### RECORDS SUPPLIED
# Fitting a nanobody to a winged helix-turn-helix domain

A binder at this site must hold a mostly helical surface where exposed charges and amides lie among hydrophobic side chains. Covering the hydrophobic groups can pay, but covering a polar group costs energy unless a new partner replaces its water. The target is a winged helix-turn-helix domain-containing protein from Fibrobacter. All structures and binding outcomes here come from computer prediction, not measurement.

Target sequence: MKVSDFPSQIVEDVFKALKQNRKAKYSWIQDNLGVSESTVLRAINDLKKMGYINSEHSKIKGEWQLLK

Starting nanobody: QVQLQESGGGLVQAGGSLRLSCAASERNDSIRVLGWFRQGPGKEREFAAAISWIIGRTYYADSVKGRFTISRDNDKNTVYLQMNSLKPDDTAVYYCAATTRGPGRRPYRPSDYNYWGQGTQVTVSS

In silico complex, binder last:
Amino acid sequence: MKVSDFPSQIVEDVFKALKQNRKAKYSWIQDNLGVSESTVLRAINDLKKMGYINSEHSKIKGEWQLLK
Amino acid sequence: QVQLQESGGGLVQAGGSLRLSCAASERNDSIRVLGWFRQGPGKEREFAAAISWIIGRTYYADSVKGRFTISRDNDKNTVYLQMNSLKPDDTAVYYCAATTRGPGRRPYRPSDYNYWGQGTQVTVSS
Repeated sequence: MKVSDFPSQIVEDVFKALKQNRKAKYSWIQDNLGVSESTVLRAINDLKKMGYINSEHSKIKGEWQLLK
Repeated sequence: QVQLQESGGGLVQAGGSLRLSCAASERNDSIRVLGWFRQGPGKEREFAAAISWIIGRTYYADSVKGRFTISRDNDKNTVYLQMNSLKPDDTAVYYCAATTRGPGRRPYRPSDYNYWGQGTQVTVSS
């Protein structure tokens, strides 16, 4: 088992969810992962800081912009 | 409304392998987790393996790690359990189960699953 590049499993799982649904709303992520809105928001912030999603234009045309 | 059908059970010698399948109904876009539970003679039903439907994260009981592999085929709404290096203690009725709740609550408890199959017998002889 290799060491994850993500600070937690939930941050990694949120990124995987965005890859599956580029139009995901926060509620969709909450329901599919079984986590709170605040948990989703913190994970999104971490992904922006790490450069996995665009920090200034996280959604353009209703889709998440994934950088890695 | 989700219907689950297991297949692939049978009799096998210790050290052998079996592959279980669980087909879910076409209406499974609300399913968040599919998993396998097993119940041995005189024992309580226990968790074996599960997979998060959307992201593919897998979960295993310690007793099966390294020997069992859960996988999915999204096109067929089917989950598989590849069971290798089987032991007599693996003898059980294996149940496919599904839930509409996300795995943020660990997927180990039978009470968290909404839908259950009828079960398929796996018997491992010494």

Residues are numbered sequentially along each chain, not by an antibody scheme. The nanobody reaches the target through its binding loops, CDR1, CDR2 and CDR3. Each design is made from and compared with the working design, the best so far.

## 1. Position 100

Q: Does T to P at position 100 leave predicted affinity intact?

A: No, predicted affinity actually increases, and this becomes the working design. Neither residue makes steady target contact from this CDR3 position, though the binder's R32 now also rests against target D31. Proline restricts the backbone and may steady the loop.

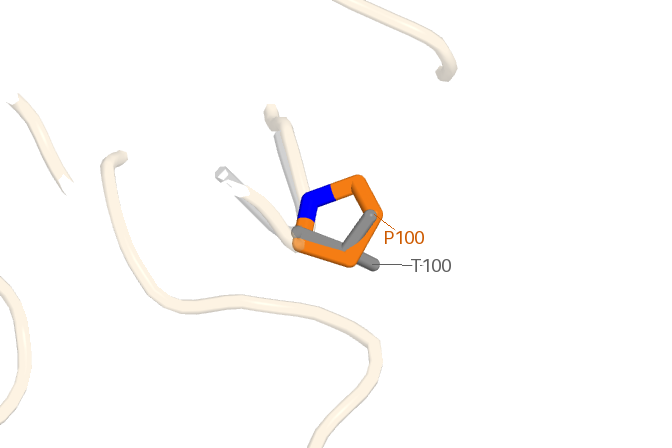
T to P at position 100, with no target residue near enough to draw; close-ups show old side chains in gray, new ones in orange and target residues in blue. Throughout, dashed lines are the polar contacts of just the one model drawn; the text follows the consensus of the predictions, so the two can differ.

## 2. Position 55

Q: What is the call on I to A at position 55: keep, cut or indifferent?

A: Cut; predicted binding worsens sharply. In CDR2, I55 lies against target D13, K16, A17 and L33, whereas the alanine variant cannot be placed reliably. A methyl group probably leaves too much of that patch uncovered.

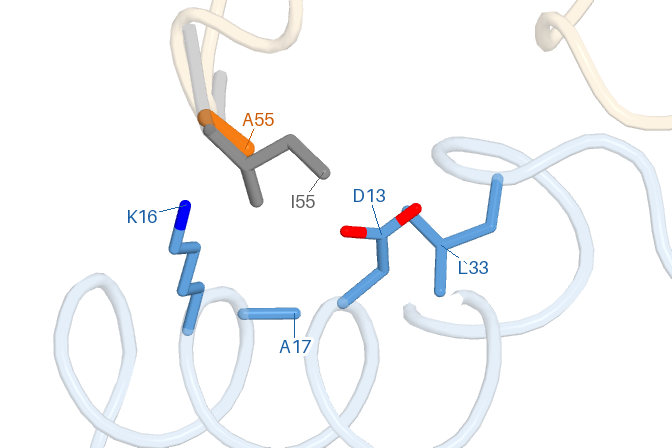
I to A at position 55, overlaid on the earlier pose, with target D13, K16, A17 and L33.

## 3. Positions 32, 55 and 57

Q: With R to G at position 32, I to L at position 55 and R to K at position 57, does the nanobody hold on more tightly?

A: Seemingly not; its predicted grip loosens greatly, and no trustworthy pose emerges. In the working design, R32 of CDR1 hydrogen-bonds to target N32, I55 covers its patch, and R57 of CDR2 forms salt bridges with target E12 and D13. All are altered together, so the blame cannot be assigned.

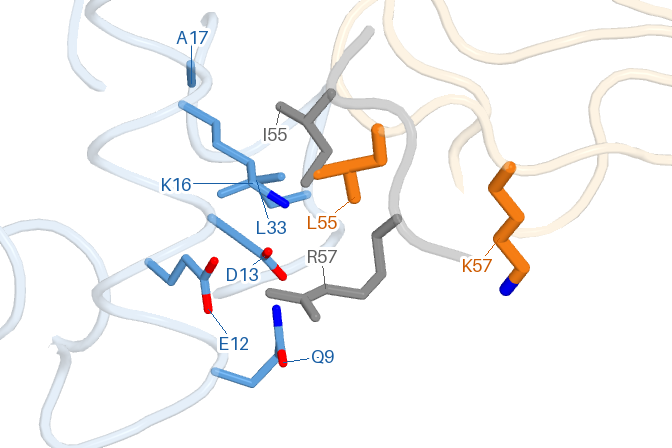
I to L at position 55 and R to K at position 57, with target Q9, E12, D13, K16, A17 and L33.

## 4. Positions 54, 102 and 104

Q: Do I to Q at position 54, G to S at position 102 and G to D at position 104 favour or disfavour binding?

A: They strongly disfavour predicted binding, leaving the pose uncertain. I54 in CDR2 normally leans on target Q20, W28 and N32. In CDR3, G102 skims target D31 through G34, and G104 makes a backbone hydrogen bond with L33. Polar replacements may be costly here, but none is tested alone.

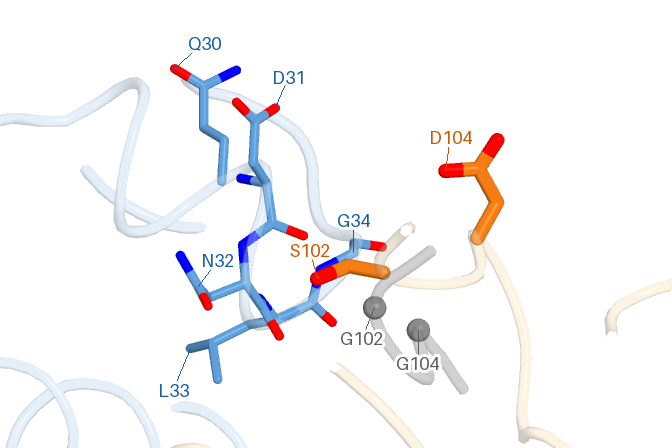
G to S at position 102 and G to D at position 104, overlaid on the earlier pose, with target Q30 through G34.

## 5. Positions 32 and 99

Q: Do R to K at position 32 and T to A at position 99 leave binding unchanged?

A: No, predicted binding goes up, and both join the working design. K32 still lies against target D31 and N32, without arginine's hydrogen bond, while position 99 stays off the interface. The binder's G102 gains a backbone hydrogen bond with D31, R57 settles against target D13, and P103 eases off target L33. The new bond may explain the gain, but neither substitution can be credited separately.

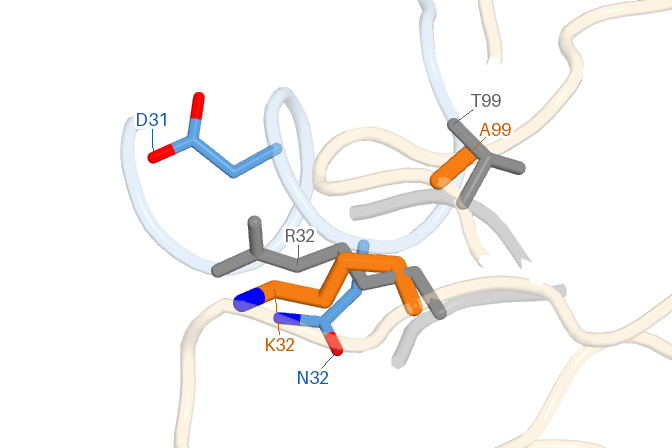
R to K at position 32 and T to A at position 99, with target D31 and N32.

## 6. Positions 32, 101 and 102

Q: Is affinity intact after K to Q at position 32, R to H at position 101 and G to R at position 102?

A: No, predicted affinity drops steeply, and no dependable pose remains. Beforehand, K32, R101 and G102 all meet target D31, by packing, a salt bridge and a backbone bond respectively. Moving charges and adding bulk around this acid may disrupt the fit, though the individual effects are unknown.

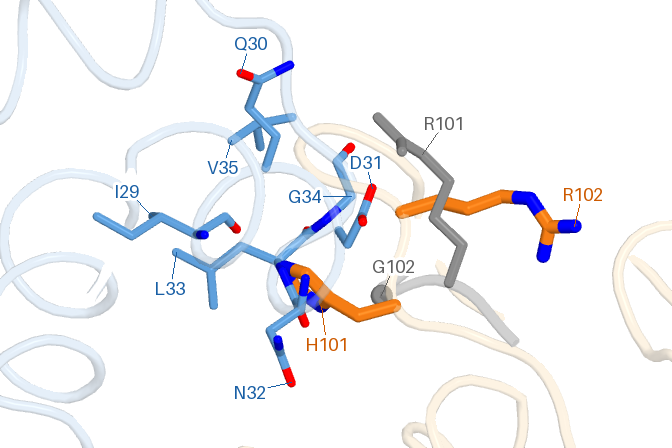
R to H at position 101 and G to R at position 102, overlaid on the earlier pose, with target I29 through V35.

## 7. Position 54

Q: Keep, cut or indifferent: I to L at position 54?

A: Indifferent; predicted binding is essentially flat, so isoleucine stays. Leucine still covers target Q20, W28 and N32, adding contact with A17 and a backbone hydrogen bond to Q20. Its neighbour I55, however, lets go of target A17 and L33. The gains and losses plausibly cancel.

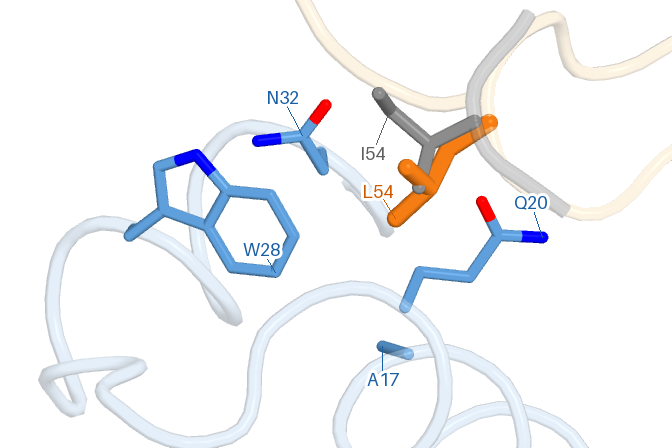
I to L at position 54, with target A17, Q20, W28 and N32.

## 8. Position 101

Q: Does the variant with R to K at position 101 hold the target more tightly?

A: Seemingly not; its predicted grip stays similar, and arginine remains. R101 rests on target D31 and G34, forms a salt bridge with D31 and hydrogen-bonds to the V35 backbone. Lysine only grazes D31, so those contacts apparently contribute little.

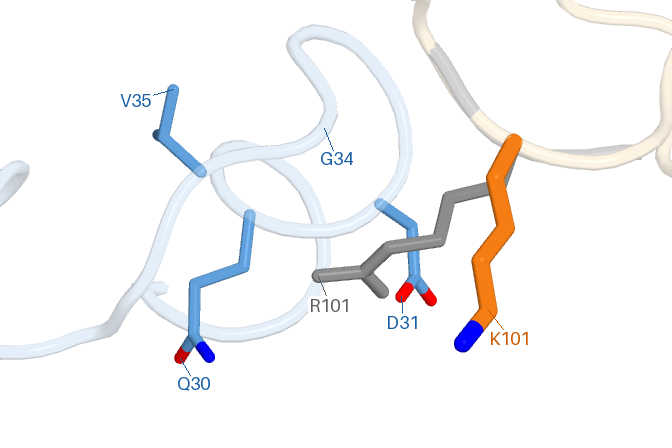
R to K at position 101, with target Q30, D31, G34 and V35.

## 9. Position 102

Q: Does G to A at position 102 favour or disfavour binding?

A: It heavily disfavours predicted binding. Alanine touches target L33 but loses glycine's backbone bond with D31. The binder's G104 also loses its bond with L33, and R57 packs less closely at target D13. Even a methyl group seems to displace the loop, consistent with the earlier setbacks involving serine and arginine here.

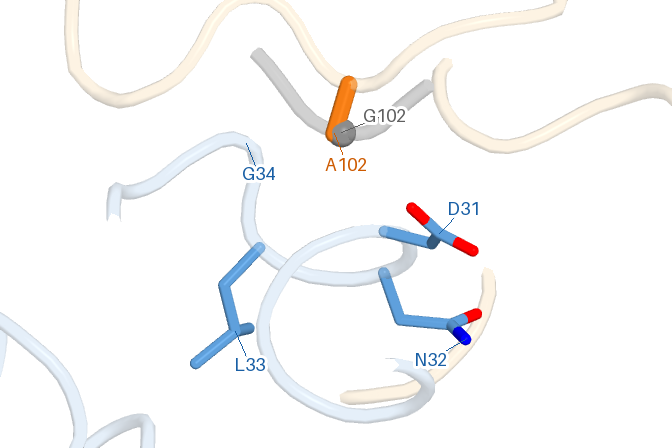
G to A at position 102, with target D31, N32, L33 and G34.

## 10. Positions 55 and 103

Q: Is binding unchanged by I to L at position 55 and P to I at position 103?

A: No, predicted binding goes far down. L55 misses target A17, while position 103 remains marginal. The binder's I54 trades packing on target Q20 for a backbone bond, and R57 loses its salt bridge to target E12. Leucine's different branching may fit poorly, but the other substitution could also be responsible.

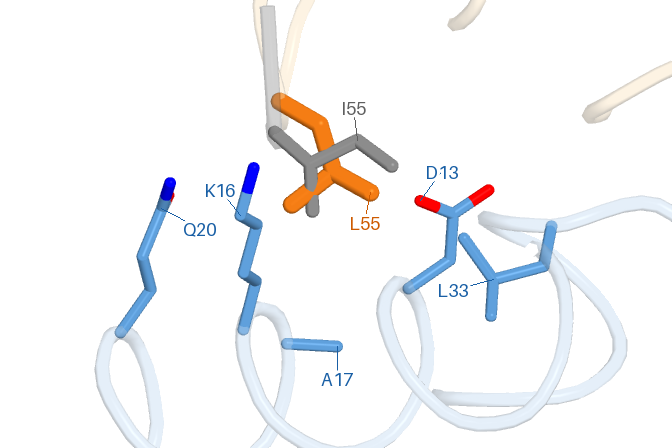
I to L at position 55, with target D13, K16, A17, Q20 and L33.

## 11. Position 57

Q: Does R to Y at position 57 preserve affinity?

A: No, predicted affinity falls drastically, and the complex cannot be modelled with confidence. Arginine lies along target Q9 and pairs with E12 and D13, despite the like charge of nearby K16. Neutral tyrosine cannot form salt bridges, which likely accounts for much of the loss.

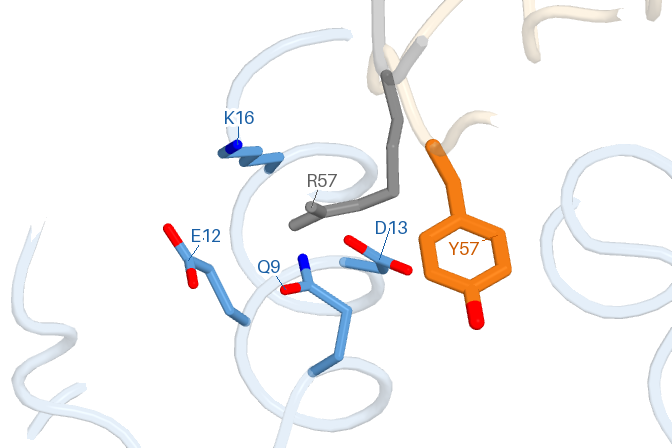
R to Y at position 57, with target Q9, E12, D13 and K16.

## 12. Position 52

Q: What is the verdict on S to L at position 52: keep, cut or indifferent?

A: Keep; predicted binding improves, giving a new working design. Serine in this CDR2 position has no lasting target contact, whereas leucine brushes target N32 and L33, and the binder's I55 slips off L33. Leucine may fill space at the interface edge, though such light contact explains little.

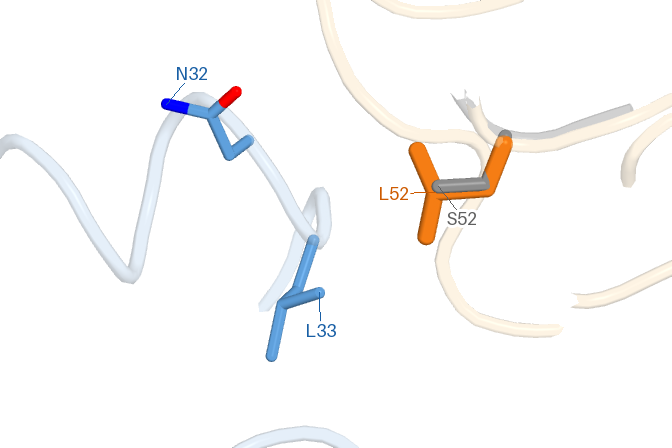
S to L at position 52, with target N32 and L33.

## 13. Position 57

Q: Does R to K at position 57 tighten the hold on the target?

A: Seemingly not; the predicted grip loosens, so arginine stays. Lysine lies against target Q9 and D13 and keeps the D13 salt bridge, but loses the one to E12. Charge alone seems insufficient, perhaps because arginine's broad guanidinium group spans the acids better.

### THE TASK
The expected answer is a copy of each line in the listing above that contains "methyl".

### ANSWER TO THIS EXERCISE
A: Cut; predicted binding worsens sharply. In CDR2, I55 lies against target D13, K16, A17 and L33, whereas the alanine variant cannot be placed reliably. A methyl group probably leaves too much of that patch uncovered.
A: It heavily disfavours predicted binding. Alanine touches target L33 but loses glycine's backbone bond with D31. The binder's G104 also loses its bond with L33, and R57 packs less closely at target D13. Even a methyl group seems to displace the loop, consistent with the earlier setbacks involving serine and arginine here.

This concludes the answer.